AI Voice Cloning for Trivial Reasons

2025-02-24 — A review of Live Speech and Personal Speech on MacOS

Feature image


I am a bad Discord user. Except for a brief moment during the pandemic I don't bother much with Discord voice chat. I tend to play solitary games, and when I don't I prefer to just text chat. Perhaps this is due to being in meetings all day. When I do want to voice chat with friends I usually just call someone on the phone, or touch grass and meet up in person.

I dropped into a Discord voice chat last week because I am trying to be more flexible, and I remembered some pandemic era hijinks I did that I think we can improve upon. My family tends to go to bed earlier than me, so when I do join a voice chat it tends to be late and I stay muted. During the pandemic when I was on Discord more frequently I got in the habit of responding to the voice channels by text, which would result in a stream of cluttery, contextless messages from myself to no one in particular. This is what inspired in the first iteration of a scheme that had my friends wishing I stuck with texting.
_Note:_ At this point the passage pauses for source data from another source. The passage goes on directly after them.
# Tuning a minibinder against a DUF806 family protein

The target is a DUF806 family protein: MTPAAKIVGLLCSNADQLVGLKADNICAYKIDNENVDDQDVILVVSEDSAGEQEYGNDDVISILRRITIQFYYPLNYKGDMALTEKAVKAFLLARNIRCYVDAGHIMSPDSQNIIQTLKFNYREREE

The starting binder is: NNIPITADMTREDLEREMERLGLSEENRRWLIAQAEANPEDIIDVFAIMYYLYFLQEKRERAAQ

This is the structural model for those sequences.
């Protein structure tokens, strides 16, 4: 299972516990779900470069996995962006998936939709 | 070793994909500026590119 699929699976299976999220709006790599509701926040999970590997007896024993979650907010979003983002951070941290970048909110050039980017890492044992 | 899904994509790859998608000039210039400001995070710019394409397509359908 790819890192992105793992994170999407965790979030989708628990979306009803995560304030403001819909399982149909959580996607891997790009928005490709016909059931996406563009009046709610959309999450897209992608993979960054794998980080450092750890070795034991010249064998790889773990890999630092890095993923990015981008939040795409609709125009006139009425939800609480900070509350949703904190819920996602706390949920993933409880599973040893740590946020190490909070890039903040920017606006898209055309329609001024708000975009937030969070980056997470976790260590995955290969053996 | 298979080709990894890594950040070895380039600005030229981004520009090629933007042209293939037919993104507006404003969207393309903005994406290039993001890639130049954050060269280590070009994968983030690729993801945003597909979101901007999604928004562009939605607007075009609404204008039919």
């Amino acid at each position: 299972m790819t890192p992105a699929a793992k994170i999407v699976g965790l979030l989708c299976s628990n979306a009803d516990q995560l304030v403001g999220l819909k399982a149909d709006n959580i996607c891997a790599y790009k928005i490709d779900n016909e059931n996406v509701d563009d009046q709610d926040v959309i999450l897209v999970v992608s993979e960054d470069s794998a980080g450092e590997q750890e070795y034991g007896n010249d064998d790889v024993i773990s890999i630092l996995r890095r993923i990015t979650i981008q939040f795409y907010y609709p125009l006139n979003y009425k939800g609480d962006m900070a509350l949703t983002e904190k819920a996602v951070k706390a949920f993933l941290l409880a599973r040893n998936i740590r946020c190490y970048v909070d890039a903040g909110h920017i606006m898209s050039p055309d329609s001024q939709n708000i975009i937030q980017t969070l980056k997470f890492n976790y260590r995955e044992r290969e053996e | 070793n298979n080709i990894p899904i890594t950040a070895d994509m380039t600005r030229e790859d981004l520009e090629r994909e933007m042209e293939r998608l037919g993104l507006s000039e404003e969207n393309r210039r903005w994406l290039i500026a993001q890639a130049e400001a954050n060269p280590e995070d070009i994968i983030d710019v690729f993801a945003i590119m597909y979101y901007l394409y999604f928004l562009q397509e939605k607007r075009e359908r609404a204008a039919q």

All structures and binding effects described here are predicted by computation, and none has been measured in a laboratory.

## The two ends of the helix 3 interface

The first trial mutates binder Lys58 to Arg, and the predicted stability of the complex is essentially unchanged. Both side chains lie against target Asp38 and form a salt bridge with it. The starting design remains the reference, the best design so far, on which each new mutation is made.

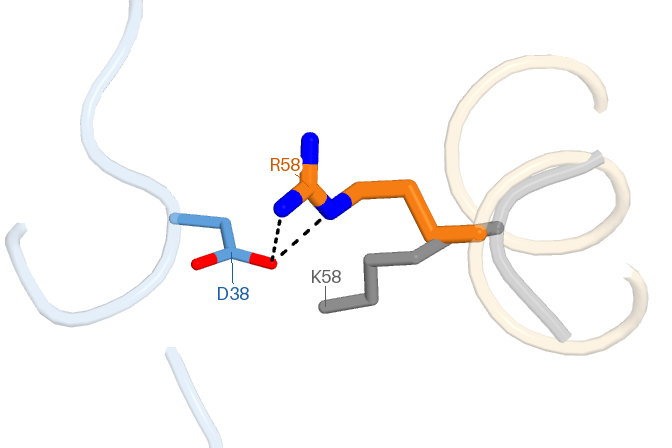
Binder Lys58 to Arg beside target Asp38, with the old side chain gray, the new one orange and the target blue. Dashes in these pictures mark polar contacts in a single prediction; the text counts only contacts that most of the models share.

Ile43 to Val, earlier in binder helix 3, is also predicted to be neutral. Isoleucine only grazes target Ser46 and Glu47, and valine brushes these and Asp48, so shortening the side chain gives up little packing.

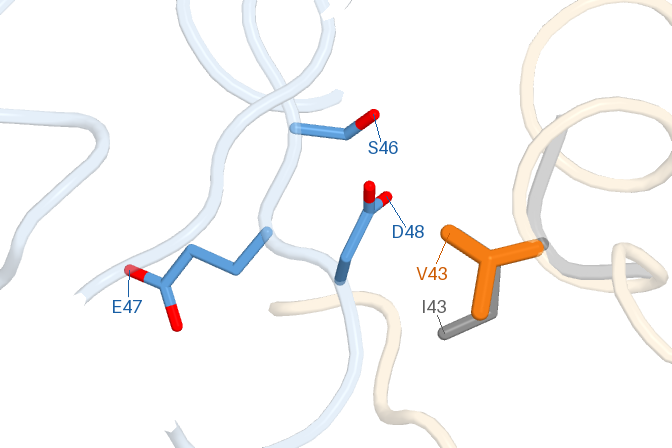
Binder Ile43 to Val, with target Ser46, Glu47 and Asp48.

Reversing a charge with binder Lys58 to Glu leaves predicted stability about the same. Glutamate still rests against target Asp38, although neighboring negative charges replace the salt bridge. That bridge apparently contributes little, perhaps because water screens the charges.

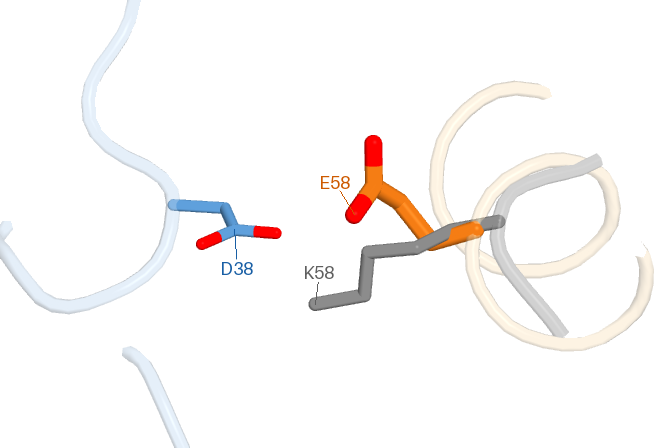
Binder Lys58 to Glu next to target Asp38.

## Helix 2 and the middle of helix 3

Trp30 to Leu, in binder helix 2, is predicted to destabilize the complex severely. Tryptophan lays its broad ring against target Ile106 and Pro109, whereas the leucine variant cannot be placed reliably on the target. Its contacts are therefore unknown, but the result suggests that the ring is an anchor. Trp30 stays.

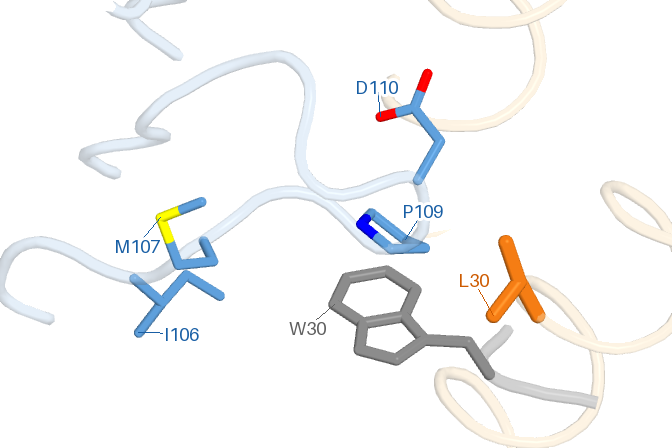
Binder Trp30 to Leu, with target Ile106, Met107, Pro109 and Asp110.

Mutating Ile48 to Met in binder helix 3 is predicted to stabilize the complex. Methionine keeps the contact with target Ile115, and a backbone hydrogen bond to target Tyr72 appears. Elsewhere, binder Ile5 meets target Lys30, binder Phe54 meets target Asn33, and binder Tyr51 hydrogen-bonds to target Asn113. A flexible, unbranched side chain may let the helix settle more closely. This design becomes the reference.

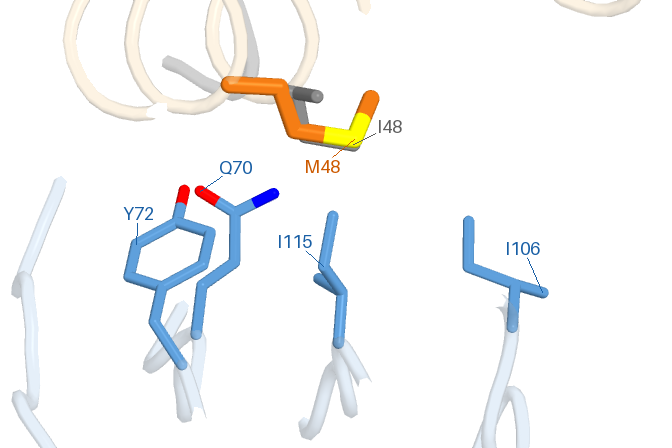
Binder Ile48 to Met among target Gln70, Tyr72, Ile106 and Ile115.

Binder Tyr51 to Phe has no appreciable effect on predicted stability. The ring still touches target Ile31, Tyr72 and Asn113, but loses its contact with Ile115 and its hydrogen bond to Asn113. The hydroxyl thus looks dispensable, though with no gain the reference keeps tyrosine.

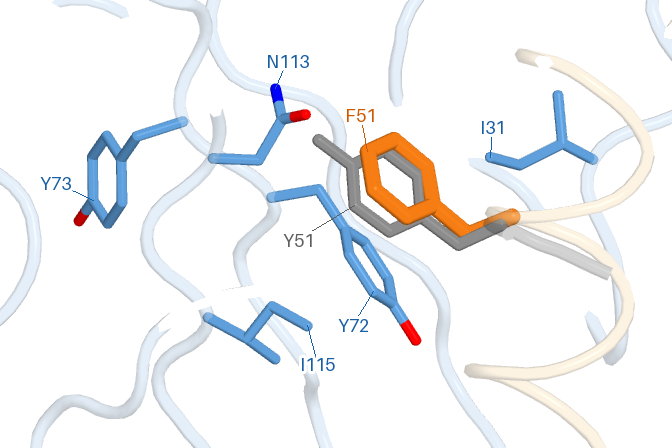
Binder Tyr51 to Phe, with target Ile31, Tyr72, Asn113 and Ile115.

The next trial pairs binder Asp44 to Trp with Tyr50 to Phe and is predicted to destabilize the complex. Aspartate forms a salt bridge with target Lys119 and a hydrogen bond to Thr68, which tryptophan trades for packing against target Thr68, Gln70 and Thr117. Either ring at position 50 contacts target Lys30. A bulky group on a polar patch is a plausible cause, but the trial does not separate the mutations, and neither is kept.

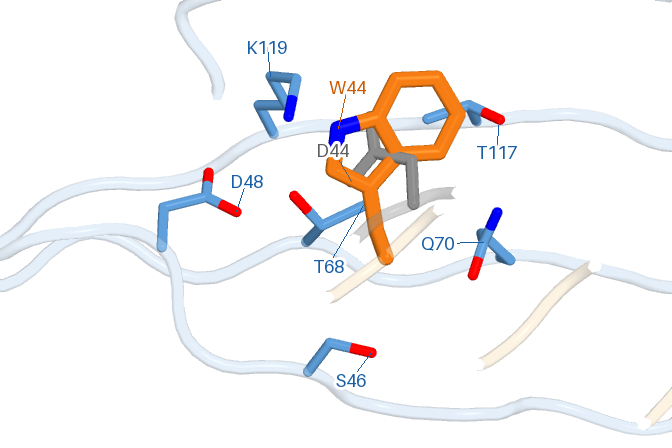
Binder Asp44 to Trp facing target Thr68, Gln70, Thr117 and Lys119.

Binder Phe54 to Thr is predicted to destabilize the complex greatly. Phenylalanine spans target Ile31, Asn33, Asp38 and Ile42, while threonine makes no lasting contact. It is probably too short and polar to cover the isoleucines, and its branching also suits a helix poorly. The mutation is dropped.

I discovered the /tts Discord command which reads out loud a text message, but this also resulted in a stream of cluttery, contextless messages from myself. At the time I was using Ubuntu, so as a phase two I cobbled together some arcane Pulseaudio tricks, the most intelligible (barely) free text-to-speech (TTS) voice I could find, and a shell script which would pipe text messages through TTS and out a virtual microphone right into a Discord voice channel. My very patient friends tolerated this for a long time.

Live Speech on MacOS

Today I have a nice Apple Silicon Macbook Pro, and I did some poking around and came across the Live Speech feature built into the OS.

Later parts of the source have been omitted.